***** Records provided
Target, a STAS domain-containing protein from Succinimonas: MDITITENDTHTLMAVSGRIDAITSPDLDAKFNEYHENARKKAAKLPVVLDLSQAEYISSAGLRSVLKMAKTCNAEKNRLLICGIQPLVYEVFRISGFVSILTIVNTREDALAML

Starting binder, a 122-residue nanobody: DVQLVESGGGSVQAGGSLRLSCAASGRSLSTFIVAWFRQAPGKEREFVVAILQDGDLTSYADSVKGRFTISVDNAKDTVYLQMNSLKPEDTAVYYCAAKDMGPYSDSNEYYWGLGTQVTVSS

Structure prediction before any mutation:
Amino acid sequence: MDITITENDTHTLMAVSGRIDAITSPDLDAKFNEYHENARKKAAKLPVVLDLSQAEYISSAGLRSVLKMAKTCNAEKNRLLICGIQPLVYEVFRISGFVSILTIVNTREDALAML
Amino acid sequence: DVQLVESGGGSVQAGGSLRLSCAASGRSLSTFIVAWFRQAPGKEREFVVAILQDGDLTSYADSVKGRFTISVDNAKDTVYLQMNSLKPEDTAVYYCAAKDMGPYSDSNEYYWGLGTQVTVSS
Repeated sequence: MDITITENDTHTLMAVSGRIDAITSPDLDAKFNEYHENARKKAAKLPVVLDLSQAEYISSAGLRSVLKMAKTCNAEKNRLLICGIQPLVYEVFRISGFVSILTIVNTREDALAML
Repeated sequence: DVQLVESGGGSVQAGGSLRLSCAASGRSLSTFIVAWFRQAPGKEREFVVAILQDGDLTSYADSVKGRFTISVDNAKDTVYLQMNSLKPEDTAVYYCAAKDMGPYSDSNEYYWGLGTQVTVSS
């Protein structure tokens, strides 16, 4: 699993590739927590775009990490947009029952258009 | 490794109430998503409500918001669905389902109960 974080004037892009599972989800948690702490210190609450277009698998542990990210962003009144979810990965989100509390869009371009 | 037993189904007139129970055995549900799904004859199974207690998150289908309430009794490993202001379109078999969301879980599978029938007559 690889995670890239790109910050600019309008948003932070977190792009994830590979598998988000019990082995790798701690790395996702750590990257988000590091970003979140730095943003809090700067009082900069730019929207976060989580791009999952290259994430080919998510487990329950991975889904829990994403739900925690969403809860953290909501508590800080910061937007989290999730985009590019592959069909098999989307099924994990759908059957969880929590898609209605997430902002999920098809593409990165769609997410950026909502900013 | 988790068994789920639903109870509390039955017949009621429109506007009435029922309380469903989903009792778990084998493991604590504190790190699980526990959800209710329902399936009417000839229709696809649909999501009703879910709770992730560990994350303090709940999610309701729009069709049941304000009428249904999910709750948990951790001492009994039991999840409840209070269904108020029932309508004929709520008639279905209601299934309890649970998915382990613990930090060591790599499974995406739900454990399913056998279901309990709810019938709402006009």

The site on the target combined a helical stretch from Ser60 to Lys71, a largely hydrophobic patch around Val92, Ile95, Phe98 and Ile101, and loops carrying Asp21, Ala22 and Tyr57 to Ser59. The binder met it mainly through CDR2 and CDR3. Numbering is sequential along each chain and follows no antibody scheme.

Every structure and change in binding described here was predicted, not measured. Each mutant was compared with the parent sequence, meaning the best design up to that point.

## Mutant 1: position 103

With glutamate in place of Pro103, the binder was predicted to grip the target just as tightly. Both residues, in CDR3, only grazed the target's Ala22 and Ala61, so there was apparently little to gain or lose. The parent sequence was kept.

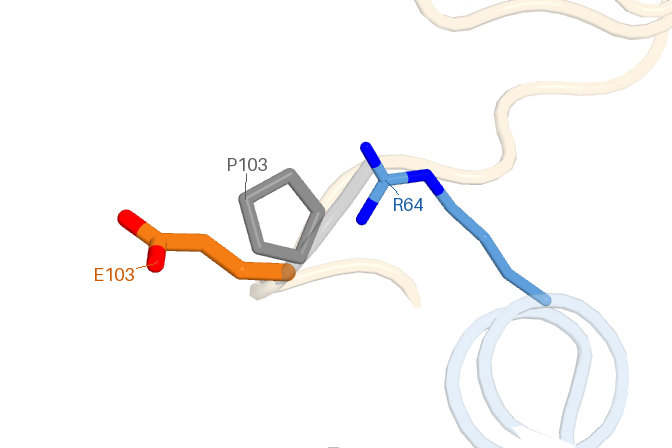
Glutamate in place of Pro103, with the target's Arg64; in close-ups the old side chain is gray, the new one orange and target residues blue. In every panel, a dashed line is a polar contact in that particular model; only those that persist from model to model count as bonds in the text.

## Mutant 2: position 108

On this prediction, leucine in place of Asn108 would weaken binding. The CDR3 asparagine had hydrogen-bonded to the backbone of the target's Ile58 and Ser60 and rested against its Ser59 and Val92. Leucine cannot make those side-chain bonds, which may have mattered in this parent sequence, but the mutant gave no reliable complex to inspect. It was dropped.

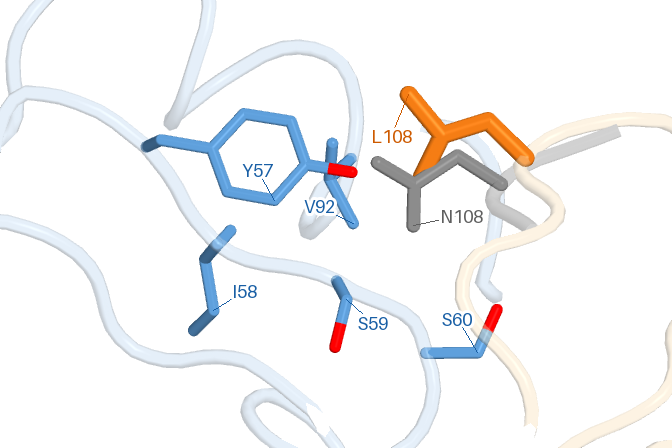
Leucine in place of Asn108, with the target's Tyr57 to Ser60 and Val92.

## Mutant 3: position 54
**********
What to do
Some lines in the data above may hold the word "place". Say how many, with no other words.

Exercise output
4